__YOUR ASSIGNMENT__: Copy the lines below exactly, starting with the first and finishing with the one holding "Q: And A32L, in the first strand?"; do not copy the pictures.

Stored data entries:
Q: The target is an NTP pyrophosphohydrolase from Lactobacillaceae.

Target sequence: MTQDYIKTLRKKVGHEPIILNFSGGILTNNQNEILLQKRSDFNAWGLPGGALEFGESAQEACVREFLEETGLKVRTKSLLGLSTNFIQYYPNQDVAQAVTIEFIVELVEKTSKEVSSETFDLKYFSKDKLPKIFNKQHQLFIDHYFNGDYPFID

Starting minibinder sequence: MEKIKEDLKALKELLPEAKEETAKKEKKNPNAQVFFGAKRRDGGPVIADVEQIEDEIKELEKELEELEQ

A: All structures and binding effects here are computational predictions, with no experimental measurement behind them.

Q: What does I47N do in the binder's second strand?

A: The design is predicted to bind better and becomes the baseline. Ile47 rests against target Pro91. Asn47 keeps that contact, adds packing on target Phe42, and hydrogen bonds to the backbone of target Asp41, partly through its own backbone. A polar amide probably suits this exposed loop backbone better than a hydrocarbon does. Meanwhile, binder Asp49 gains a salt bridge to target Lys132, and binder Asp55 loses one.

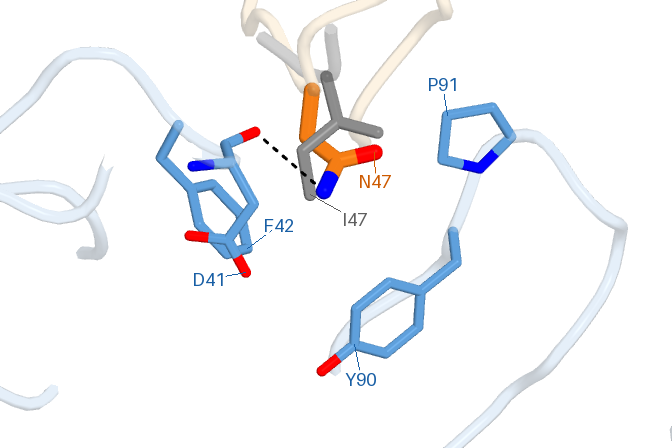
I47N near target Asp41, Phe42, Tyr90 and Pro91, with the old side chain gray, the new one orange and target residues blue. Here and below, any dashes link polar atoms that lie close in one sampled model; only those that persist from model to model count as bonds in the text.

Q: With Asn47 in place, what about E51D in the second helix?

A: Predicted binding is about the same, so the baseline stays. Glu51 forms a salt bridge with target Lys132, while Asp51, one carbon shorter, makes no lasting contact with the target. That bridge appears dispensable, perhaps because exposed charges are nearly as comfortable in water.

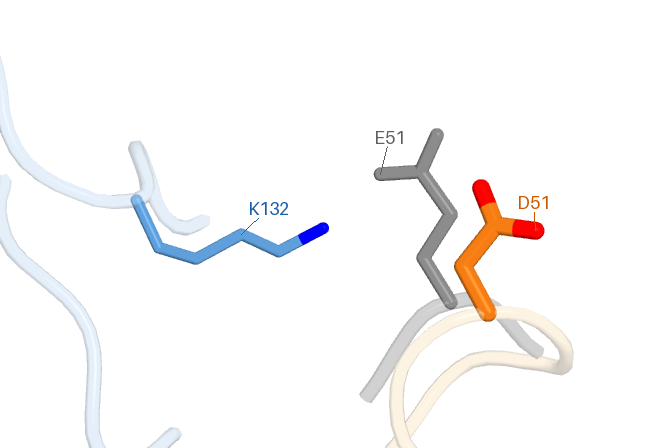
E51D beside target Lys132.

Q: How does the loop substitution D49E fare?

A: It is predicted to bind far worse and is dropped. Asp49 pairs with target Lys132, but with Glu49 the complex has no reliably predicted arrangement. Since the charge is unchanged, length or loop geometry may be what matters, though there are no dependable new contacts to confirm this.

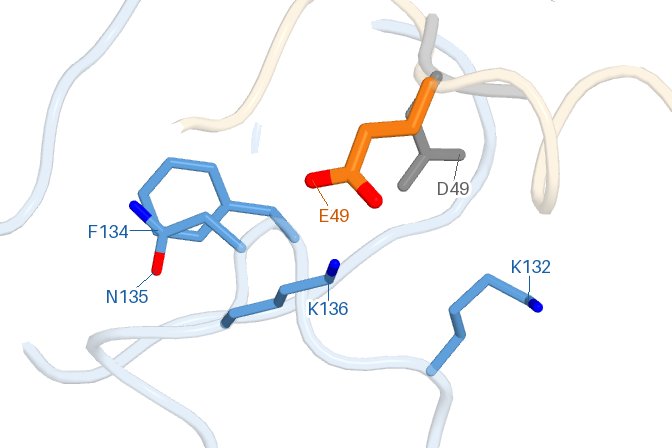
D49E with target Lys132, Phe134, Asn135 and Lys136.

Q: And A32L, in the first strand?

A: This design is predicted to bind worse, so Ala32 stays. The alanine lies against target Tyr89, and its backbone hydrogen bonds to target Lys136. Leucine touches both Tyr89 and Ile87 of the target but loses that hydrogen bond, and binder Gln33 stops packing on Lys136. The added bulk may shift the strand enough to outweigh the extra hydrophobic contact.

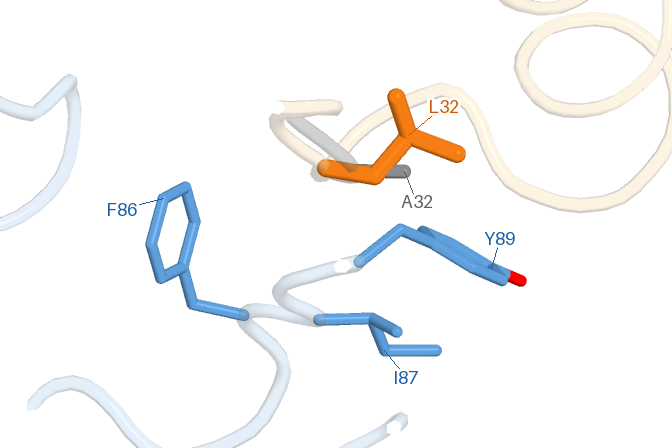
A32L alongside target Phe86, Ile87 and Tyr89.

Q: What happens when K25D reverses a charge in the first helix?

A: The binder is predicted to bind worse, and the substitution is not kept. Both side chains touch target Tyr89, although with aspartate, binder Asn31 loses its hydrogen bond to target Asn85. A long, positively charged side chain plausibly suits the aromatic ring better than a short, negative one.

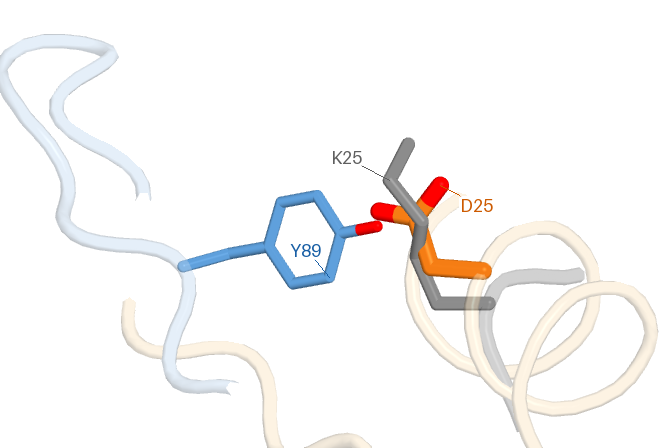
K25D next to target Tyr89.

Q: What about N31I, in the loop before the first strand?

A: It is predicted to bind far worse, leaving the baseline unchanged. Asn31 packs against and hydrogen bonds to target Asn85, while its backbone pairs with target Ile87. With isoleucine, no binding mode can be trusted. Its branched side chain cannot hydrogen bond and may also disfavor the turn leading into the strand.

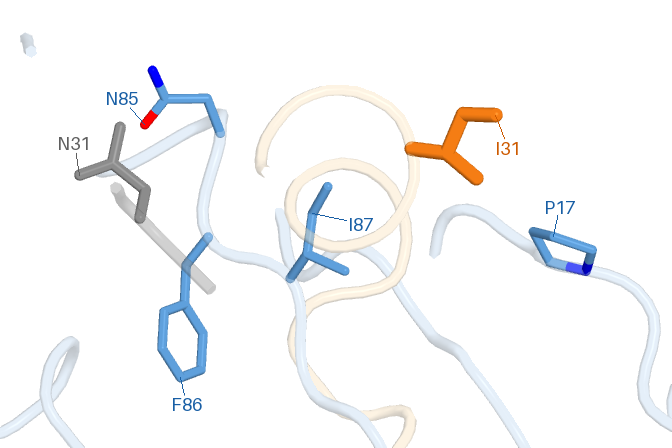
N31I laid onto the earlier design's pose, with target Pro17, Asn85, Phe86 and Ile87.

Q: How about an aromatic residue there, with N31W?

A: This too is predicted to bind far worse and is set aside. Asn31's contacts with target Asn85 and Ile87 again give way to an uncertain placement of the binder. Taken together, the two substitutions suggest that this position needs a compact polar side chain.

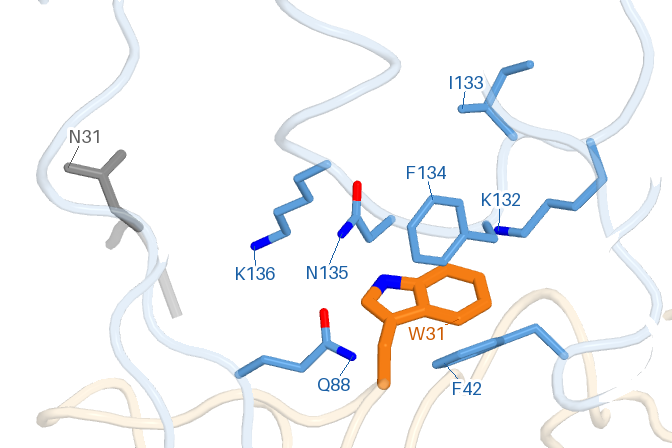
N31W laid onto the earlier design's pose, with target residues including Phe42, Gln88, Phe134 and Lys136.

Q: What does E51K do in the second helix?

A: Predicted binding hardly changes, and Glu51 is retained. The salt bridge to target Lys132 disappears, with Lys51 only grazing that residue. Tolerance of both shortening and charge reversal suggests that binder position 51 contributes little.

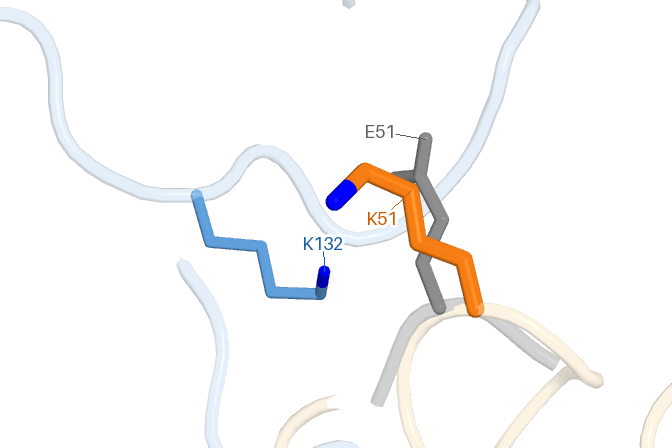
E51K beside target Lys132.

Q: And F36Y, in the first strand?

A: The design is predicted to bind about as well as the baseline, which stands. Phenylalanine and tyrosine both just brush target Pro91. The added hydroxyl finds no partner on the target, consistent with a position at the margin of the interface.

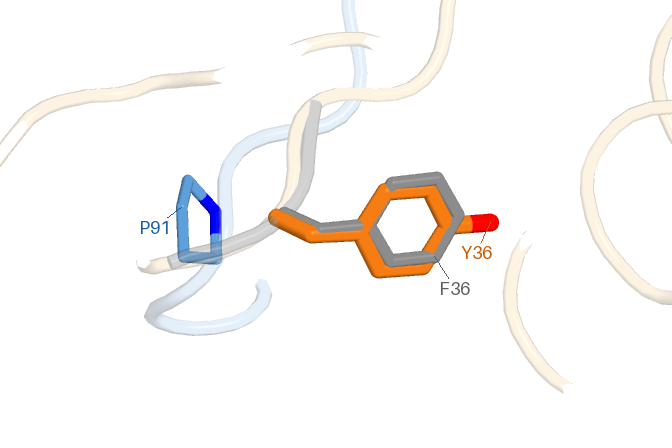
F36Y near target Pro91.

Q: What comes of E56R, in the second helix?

__EXERCISE RESULT__:
Q: The target is an NTP pyrophosphohydrolase from Lactobacillaceae.

Target sequence: MTQDYIKTLRKKVGHEPIILNFSGGILTNNQNEILLQKRSDFNAWGLPGGALEFGESAQEACVREFLEETGLKVRTKSLLGLSTNFIQYYPNQDVAQAVTIEFIVELVEKTSKEVSSETFDLKYFSKDKLPKIFNKQHQLFIDHYFNGDYPFID

Starting minibinder sequence: MEKIKEDLKALKELLPEAKEETAKKEKKNPNAQVFFGAKRRDGGPVIADVEQIEDEIKELEKELEELEQ

A: All structures and binding effects here are computational predictions, with no experimental measurement behind them.

Q: What does I47N do in the binder's second strand?

A: The design is predicted to bind better and becomes the baseline. Ile47 rests against target Pro91. Asn47 keeps that contact, adds packing on target Phe42, and hydrogen bonds to the backbone of target Asp41, partly through its own backbone. A polar amide probably suits this exposed loop backbone better than a hydrocarbon does. Meanwhile, binder Asp49 gains a salt bridge to target Lys132, and binder Asp55 loses one.

I47N near target Asp41, Phe42, Tyr90 and Pro91, with the old side chain gray, the new one orange and target residues blue. Here and below, any dashes link polar atoms that lie close in one sampled model; only those that persist from model to model count as bonds in the text.

Q: With Asn47 in place, what about E51D in the second helix?

A: Predicted binding is about the same, so the baseline stays. Glu51 forms a salt bridge with target Lys132, while Asp51, one carbon shorter, makes no lasting contact with the target. That bridge appears dispensable, perhaps because exposed charges are nearly as comfortable in water.

E51D beside target Lys132.

Q: How does the loop substitution D49E fare?

A: It is predicted to bind far worse and is dropped. Asp49 pairs with target Lys132, but with Glu49 the complex has no reliably predicted arrangement. Since the charge is unchanged, length or loop geometry may be what matters, though there are no dependable new contacts to confirm this.

D49E with target Lys132, Phe134, Asn135 and Lys136.

Q: And A32L, in the first strand?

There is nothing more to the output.